Summary: A new study published in Biology Methods & Protocols reveals that artificial intelligence (AI) can detect and diagnose cancer from tissue samples with 98.2% accuracy, potentially allowing for earlier and more effective treatment.

Key Takeaways:

  1. Researchers trained an AI model to identify 13 different cancer types from DNA methylation patterns with high accuracy.
  2. The model relies on tissue samples and requires further training on diverse biopsy samples for clinical application.
  3. Early detection using AI could significantly improve patient outcomes, as many cancers are treatable or curable when caught early.

A new paper in Biology Methods & Protocols, published by Oxford University Press, indicates that it may soon be possible for doctors to use artificial intelligence (AI) to detect and diagnose cancer in patients, allowing for earlier treatment. Cancer remains one of the most challenging human diseases, with over 19 million cases and 10 million deaths annually. The evolutionary nature of cancer makes it difficult to treat late-stage tumours.

Significance of DNA methylation for Cancer Diagnosis

Genetic information is encoded in DNA by patterns of the four bases—denoted by A, T, G and C—that make up its structure. Environmental changes outside the cell can cause some DNA bases to be modified by adding a methyl group. This process is called “DNA methylation.” Each individual cell possesses millions of these DNA methylation marks.
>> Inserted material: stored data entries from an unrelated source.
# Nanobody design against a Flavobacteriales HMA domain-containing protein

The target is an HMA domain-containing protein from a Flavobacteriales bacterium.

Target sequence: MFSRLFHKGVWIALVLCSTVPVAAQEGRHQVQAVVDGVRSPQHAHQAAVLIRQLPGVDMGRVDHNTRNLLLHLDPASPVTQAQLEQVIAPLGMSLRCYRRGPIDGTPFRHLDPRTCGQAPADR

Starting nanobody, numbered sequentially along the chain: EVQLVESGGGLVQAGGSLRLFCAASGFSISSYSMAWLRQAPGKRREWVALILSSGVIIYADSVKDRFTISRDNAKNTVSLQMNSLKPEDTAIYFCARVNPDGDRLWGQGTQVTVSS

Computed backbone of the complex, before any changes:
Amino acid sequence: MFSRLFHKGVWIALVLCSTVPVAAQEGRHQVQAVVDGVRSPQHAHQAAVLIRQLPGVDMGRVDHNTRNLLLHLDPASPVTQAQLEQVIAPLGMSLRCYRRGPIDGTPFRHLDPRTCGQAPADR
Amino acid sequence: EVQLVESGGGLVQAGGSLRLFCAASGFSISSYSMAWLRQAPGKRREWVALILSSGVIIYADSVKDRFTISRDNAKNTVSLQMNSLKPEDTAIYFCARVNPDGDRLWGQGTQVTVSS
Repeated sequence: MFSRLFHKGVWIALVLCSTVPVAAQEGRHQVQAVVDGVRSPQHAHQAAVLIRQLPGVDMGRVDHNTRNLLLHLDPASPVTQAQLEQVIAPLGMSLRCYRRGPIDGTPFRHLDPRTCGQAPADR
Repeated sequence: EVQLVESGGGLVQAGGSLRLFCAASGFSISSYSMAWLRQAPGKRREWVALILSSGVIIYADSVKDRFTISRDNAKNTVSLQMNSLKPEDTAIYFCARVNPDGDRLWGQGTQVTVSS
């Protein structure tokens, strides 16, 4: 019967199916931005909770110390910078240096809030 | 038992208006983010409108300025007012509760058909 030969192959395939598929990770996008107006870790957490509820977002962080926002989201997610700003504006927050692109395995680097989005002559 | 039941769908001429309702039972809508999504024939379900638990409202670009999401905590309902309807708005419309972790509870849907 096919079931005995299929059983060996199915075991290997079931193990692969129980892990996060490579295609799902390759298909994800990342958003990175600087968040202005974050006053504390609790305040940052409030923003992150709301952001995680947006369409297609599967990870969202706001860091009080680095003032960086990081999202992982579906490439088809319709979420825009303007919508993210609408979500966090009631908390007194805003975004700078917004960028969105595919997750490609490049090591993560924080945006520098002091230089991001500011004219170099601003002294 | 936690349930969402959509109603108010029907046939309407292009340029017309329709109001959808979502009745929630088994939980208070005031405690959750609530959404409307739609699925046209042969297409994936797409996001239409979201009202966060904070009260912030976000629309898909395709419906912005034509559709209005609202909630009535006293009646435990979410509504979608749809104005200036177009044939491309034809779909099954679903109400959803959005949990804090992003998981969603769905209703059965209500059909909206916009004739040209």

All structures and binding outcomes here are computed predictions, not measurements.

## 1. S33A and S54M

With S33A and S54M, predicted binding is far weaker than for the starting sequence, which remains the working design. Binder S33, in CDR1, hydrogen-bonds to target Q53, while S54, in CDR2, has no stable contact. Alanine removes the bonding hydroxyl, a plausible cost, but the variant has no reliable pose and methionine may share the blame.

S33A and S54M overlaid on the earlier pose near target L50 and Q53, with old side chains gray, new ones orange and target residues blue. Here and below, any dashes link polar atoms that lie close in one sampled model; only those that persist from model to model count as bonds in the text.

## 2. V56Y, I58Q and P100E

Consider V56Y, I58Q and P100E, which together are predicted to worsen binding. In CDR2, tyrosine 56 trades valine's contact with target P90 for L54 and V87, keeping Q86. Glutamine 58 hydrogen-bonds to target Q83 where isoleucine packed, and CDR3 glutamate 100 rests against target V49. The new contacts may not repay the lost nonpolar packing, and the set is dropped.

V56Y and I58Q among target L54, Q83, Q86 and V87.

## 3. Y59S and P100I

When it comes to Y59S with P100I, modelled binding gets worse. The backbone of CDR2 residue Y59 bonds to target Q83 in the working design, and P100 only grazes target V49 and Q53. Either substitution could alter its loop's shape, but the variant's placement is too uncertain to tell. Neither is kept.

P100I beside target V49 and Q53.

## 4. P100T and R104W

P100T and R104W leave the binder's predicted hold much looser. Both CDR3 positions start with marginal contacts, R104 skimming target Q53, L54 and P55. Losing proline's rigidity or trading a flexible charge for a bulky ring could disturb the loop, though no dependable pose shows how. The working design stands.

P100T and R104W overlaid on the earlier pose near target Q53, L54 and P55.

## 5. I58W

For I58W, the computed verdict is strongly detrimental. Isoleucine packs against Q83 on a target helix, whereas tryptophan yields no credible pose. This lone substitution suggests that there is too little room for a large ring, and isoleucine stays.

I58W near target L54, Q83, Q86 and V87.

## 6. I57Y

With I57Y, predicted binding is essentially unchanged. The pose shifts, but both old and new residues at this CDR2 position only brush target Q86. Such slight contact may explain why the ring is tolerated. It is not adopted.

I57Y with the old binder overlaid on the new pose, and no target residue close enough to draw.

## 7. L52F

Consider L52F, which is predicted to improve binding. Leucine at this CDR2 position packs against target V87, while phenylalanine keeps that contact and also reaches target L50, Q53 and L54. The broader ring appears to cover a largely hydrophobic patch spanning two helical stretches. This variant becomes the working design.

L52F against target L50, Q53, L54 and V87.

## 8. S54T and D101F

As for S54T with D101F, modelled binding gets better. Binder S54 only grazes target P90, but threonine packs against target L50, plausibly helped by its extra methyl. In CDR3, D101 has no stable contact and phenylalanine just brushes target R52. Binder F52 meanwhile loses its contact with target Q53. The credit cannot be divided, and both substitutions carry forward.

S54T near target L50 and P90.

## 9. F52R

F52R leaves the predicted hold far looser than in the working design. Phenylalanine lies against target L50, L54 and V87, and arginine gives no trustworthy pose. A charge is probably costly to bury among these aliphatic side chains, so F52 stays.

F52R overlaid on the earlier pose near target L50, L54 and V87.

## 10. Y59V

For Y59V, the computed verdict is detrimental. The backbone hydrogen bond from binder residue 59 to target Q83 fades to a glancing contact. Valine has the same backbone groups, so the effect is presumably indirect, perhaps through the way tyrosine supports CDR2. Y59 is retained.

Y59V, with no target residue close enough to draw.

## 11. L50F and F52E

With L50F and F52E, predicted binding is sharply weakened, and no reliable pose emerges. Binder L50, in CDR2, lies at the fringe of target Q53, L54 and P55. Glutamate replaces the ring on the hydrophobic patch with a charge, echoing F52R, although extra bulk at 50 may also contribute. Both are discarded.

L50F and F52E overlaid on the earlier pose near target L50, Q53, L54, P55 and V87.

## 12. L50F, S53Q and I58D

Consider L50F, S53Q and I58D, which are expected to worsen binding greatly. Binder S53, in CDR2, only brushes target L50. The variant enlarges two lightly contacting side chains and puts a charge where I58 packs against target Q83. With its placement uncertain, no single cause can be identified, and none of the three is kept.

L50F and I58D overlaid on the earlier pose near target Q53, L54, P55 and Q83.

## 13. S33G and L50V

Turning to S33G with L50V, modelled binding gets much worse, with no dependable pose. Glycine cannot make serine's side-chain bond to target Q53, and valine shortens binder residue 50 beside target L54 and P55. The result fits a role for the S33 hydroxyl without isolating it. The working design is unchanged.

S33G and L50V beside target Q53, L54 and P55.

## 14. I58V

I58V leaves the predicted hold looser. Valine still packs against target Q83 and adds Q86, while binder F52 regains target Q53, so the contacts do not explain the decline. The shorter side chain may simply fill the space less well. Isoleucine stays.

Researchers have observed changes to these marks in early cancer development; they could assist in early diagnosis of cancer. It’s possible to examine which bases in DNA are methylated in cancers and to what extent, compared to healthy tissue. Identifying the specific DNA methylation signatures indicative of different cancer types is akin to searching for a needle in a haystack. This is where the researchers involved in this study believe that AI can help.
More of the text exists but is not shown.